Records excerpted from a collection
···
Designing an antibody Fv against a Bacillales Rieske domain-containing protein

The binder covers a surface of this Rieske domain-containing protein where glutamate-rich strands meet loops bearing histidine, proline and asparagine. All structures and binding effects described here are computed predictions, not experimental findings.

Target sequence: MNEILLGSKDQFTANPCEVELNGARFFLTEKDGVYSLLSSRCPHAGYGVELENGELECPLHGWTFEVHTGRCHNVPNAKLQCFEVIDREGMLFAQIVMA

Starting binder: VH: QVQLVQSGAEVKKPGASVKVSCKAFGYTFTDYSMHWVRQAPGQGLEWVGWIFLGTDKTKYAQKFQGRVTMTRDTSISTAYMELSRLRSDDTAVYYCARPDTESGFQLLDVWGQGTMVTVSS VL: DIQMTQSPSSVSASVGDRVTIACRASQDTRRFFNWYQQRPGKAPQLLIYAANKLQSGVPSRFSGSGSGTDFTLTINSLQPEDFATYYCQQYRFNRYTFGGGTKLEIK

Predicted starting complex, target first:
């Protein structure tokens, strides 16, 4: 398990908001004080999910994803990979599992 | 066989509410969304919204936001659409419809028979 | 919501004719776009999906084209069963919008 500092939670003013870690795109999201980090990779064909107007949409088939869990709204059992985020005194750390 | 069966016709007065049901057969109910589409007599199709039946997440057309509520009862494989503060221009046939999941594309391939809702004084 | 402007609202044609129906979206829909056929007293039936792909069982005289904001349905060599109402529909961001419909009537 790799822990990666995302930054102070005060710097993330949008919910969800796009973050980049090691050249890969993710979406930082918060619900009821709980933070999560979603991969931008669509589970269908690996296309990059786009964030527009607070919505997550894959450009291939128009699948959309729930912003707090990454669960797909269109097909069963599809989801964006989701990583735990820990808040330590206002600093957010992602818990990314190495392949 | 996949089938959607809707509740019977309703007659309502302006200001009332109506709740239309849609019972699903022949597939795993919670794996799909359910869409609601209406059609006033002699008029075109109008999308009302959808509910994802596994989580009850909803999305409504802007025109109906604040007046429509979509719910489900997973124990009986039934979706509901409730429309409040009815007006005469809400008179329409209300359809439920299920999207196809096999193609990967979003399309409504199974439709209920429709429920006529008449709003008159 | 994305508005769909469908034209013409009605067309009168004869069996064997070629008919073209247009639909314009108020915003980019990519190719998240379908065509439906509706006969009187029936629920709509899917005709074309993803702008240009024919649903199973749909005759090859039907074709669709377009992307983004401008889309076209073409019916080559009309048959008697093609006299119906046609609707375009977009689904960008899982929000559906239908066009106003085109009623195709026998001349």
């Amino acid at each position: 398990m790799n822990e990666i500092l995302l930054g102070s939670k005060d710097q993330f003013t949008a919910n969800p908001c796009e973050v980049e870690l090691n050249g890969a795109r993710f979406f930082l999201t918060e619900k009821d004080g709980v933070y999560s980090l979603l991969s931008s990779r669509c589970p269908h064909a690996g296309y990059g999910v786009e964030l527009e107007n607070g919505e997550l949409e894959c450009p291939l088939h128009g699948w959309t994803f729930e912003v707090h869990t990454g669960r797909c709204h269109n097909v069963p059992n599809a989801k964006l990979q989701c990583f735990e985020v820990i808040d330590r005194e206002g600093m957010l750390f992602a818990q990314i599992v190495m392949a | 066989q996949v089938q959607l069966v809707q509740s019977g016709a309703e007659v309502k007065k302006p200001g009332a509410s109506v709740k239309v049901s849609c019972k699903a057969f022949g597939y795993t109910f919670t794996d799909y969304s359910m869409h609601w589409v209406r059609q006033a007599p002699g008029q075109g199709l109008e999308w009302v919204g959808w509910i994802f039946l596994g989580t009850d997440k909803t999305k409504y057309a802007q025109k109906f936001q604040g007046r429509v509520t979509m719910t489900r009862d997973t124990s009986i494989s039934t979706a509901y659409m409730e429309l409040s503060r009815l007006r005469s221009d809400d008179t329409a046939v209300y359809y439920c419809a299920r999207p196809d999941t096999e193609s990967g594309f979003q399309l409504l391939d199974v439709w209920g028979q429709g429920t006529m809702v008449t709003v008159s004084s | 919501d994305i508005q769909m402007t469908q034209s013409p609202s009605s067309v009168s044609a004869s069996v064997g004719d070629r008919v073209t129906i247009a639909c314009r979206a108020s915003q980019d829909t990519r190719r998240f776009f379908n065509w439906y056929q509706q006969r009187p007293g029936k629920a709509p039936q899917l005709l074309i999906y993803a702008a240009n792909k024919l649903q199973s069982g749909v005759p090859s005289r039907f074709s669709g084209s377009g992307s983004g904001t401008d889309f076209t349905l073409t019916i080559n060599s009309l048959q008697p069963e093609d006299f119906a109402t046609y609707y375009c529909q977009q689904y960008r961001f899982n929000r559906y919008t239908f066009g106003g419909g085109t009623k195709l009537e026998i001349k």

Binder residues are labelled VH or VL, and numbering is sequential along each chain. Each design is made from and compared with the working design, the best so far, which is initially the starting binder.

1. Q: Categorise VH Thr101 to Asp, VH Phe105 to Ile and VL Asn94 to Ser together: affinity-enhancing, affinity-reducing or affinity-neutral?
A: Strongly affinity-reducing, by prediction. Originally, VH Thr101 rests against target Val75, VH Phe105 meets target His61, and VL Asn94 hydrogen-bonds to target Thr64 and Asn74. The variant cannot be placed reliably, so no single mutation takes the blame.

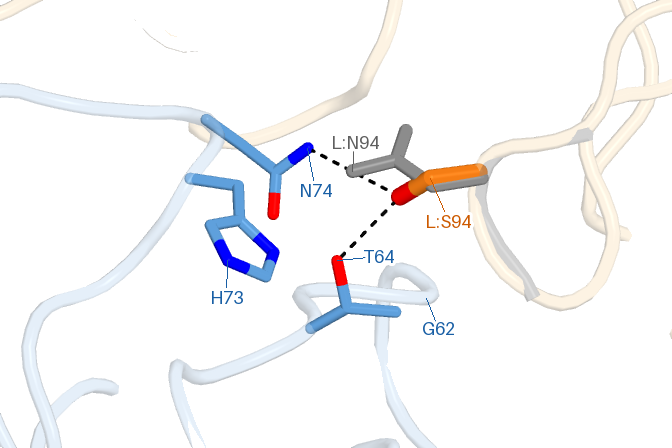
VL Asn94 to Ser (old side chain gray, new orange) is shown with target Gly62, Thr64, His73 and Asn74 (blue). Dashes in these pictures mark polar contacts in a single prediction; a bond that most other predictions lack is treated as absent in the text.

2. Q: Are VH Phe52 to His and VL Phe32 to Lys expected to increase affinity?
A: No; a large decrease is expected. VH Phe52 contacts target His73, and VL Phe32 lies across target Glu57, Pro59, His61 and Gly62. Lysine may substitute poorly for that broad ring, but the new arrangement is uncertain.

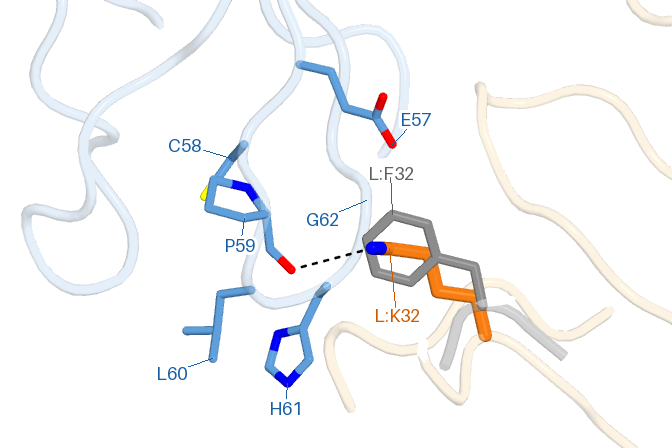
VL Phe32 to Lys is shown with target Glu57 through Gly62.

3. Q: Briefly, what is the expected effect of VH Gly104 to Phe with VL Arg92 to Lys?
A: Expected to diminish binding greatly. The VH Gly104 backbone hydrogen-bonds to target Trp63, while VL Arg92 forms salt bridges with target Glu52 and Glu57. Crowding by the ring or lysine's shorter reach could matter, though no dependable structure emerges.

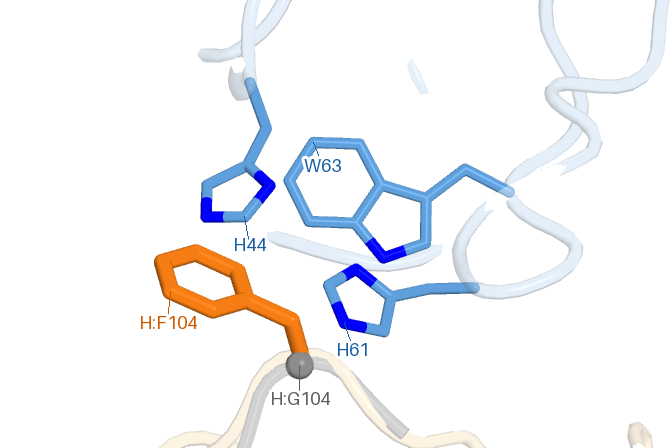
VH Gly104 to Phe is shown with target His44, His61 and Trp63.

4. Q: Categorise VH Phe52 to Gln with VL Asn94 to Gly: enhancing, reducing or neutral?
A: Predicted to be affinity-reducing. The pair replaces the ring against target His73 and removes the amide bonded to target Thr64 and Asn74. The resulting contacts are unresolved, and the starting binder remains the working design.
···
## [About this exercise]
Retype only this range exactly: the first line of the data through the line where "Predicted starting complex, target" appears.

## [Expected answer]
Designing an antibody Fv against a Bacillales Rieske domain-containing protein

The binder covers a surface of this Rieske domain-containing protein where glutamate-rich strands meet loops bearing histidine, proline and asparagine. All structures and binding effects described here are computed predictions, not experimental findings.

Target sequence: MNEILLGSKDQFTANPCEVELNGARFFLTEKDGVYSLLSSRCPHAGYGVELENGELECPLHGWTFEVHTGRCHNVPNAKLQCFEVIDREGMLFAQIVMA

Starting binder: VH: QVQLVQSGAEVKKPGASVKVSCKAFGYTFTDYSMHWVRQAPGQGLEWVGWIFLGTDKTKYAQKFQGRVTMTRDTSISTAYMELSRLRSDDTAVYYCARPDTESGFQLLDVWGQGTMVTVSS VL: DIQMTQSPSSVSASVGDRVTIACRASQDTRRFFNWYQQRPGKAPQLLIYAANKLQSGVPSRFSGSGSGTDFTLTINSLQPEDFATYYCQQYRFNRYTFGGGTKLEIK

Predicted starting complex, target first:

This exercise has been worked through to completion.